Consider a bright-night shot (with 5-stop range, ought to just fit OK in a print) on Fomapan, 2s indicated exposure. Bright parts (Zone VIII) would have a light level implying a 0.25s exposure for Zone V and therefore no reciprocity failure while dark parts (Zone III) would meter at 8s. At that lower light level, a 3-stop reciprocity correction is required, so what should have been nicely textured shadows at Zone III have now dropped off to completely blank (if you don't do the reciprocity-failure correction). If you apply the 3-stop reciprocity correction for the shadows, they're back at Zone III as desired but your midtones (that only required a 1-stop correction) are now up at Zone VII and your highlights are 3 stops off the scale and completely blown. Net effect: get a huge N+3 expansion just from reciprocity failure in a typical scene, without changing development at all.

Even with exposures at 240 seconds, Bond found no increase in contrast with TMY or Delta 100, no increase in contrast beyond experimental error with Tri-X, and less than a one Zone increase in contrast with HP5+ and TMX. This doesn't include the films with least reciprocity failure like Acros. TMY-2 is decent, but isn't particularly outstanding where reciprocity failure characteristics are concerned.

Have you actually tested Fomapan carefully and gotten the N+3 expansion that you describe? If so, I'd love to see the data. Your logic is correct, but that doesn't appear to be the way current films work in practice, based on the data I've seen from Bond and astrophotographers' testing.

As Bond mentions in his article, most manufacturers' data sheets are woefully out of date and inaccurate where reciprocity failure characteristics are concerned.

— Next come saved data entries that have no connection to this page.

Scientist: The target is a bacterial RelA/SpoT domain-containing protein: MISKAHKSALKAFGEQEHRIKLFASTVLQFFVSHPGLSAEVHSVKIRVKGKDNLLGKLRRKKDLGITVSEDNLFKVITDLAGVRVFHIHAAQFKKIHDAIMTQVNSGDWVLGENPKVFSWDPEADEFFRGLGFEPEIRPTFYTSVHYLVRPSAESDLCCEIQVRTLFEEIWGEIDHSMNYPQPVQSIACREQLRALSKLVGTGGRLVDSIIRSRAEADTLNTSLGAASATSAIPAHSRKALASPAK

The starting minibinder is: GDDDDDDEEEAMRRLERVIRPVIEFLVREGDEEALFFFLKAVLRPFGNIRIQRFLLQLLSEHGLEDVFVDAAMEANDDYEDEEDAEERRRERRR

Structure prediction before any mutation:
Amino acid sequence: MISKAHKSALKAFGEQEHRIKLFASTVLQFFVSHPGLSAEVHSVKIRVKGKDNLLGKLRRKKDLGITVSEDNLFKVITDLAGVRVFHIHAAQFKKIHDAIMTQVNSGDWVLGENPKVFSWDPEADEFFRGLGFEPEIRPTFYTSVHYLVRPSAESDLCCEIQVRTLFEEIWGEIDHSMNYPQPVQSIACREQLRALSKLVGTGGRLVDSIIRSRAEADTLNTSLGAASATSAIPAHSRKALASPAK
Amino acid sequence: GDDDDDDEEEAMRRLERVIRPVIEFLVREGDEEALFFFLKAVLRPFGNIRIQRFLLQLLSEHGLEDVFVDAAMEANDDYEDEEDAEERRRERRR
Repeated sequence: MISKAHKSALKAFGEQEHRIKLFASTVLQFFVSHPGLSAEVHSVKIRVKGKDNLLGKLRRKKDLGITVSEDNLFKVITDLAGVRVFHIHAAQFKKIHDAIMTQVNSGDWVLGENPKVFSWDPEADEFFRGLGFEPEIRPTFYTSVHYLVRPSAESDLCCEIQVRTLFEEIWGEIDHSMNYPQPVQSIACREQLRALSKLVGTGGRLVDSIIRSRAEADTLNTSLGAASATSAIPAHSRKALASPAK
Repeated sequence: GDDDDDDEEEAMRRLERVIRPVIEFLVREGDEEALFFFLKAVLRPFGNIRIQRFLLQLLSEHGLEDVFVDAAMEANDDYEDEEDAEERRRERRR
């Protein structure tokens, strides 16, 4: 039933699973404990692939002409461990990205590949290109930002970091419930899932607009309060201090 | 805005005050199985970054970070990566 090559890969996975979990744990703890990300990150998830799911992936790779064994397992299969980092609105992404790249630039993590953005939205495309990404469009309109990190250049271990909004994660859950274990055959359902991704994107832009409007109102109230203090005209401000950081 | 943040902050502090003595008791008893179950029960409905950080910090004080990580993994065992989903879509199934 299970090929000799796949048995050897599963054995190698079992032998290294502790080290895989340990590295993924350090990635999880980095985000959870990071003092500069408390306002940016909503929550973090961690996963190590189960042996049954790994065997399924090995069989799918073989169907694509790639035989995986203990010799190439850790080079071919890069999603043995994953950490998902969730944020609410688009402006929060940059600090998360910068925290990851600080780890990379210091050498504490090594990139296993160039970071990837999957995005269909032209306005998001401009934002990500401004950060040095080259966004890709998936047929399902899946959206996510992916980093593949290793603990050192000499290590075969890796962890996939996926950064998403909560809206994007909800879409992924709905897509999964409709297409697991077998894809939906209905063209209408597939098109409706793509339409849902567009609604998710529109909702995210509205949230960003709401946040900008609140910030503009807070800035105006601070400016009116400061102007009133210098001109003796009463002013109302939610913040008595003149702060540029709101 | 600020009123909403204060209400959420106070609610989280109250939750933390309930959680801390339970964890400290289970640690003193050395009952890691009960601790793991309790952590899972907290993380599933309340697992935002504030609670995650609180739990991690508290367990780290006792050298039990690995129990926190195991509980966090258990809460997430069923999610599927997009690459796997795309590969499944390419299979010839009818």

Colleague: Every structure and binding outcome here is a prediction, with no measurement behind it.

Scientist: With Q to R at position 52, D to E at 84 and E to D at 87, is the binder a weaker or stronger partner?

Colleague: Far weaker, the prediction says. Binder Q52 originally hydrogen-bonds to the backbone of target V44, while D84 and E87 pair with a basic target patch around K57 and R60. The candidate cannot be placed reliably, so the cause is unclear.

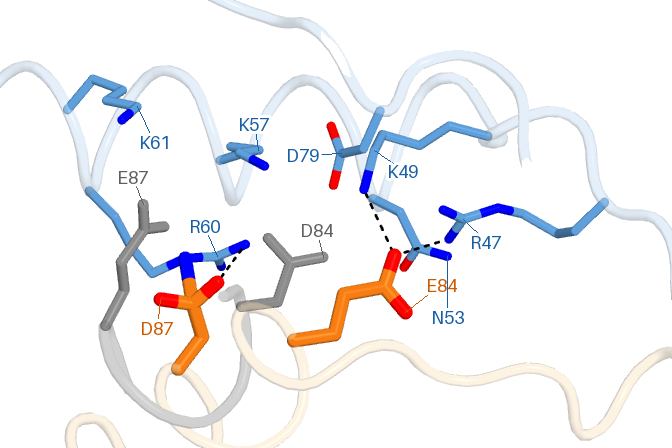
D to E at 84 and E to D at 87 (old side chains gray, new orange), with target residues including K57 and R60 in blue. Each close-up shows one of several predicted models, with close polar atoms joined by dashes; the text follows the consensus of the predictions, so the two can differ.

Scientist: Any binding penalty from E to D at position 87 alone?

FWIW, I actually do sometimes use films with greater reciprocity failure to increase exposure times for things like pinhole work.

Lee

 

[tom.p]

Perhaps its obvious but still not clear to me- if a halfway stable silver core is reoxidised, is this the same compound as before the exposure? Or is it a different, inert, blind compound?

thomas

 

[polyglot]

I believe it reverts to its original, sensitive state. I ain't a chemist though.

 

[Ole]

As a chemist, I don't know. I think it is possible but unlikely that a crystal could be "desensitized" in a low photon flux. Someone with more knowledge of solid-state physics might know.

As to the term Schwarzschild effect, my first association wasn't to Schwarzenegger (I read German, when I have to), but I did wonder for a moment about the photographic application of black holes.